Gaps in Security Awareness
Although most agree that they are responsible, 77% of IT security professionals who responded to the survey said that they have very little visibility into the applications, users, use cases, and security of mobile certificates, and 71% said they do not have full control. But what’s even more shocking, one of the most important functions—detecting anomalies—is a task that IT security is not prepared to perform. Only 38% claim they have the ability to detect mobile certificate anomalies, such as duplicate certificates, or active certificates issued to terminated employees, both of which can be used for unauthorized access.
IT Security Does Not Have Full Visibility or Control of the Use of Mobile Certificates.

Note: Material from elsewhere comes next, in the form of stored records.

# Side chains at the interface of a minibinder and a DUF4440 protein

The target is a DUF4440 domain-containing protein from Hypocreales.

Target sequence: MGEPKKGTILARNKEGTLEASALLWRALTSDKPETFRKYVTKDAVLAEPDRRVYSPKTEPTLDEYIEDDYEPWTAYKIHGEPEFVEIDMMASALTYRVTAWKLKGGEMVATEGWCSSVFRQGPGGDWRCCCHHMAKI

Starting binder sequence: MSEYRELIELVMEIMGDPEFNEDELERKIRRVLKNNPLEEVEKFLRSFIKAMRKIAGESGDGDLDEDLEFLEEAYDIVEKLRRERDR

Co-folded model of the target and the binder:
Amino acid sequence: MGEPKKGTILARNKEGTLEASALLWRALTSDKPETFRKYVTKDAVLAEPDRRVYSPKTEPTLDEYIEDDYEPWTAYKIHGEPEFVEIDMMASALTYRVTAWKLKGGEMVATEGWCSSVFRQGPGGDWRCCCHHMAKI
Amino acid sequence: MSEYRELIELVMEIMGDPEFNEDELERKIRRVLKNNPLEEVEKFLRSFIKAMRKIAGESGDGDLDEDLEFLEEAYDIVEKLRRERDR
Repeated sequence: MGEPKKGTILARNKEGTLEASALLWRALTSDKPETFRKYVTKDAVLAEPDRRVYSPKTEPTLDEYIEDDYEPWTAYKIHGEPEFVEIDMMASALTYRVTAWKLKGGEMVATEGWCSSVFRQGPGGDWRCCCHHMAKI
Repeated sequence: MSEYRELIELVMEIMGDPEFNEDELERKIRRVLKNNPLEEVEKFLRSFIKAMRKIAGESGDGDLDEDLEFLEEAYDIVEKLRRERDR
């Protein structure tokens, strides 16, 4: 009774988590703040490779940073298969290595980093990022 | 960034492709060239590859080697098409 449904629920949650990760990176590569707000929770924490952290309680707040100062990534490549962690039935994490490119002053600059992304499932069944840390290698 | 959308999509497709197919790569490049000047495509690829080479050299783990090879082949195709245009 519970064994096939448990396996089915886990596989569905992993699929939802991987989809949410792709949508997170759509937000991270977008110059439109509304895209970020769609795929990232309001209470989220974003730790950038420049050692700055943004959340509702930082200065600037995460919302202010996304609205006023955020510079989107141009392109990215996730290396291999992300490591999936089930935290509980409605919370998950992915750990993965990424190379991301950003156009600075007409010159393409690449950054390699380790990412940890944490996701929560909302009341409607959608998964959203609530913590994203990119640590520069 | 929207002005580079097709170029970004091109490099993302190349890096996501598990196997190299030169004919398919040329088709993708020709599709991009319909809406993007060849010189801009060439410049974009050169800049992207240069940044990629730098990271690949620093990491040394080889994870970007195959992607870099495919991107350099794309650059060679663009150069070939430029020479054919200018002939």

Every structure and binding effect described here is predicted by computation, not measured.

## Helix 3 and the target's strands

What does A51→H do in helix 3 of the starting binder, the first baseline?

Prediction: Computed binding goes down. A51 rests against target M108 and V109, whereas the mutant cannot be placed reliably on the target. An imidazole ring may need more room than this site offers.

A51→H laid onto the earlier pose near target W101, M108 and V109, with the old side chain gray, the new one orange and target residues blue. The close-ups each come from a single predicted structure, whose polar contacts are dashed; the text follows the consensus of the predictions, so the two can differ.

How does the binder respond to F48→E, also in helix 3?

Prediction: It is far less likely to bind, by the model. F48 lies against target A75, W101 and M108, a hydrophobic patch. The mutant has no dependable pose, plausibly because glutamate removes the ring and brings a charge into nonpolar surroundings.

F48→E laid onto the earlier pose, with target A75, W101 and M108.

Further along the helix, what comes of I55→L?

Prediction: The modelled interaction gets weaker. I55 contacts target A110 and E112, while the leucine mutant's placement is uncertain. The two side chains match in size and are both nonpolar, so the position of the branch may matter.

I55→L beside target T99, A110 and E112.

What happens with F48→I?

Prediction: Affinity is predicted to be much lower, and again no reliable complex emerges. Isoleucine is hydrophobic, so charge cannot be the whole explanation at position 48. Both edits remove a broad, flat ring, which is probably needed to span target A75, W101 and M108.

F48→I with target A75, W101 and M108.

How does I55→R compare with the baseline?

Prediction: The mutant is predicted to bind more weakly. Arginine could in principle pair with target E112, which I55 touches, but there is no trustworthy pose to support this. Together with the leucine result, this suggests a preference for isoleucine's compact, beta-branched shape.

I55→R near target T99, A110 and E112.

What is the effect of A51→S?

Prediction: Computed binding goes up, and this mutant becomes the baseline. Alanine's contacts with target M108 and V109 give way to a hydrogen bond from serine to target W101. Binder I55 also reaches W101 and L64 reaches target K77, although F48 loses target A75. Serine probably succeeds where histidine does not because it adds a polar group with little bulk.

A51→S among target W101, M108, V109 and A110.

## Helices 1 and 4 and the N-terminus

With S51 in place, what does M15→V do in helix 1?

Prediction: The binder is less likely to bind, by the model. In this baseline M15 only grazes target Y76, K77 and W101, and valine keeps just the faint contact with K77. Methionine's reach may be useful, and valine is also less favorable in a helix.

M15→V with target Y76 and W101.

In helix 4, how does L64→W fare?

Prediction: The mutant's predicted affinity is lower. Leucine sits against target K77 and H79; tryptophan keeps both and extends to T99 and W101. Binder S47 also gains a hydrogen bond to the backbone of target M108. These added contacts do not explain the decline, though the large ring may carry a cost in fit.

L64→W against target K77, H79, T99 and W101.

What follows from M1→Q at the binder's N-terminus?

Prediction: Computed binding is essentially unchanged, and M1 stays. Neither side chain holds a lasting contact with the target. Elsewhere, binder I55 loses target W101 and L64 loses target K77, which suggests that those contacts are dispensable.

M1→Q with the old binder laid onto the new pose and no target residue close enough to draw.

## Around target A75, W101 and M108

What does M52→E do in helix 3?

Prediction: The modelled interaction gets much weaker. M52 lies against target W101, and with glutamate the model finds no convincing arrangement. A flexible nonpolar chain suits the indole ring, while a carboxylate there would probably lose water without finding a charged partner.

Source: Forrester Research – IT Security’s Responsibility: Protecting Mobile Certificates
Closing the Gaps
So what can you do to close the gaps that exist in mobile certificate security? Forrester Research recommends the following steps that enterprise organizations should take to protect mobile certificates:
- Establish common policy across applications and desktops, laptops, tablets, and phones
- Identify all sources of certificates
- Map all found certificates to a single user and establish a baseline
- Enforce policy for all mobile certificates
- Detect anomalies like duplicate certificates or unrevoked certificates for terminated employees
- Respond quickly to anomalies with kill-switch-like revocation
- Prepare to quickly remediate when incidents like Heartbleed occur that require all certificates to be rekeyed, reissued, and revoked
To learn more, read the Forrester Research study, IT Security’s Responsibility: Protecting Mobile Certificates.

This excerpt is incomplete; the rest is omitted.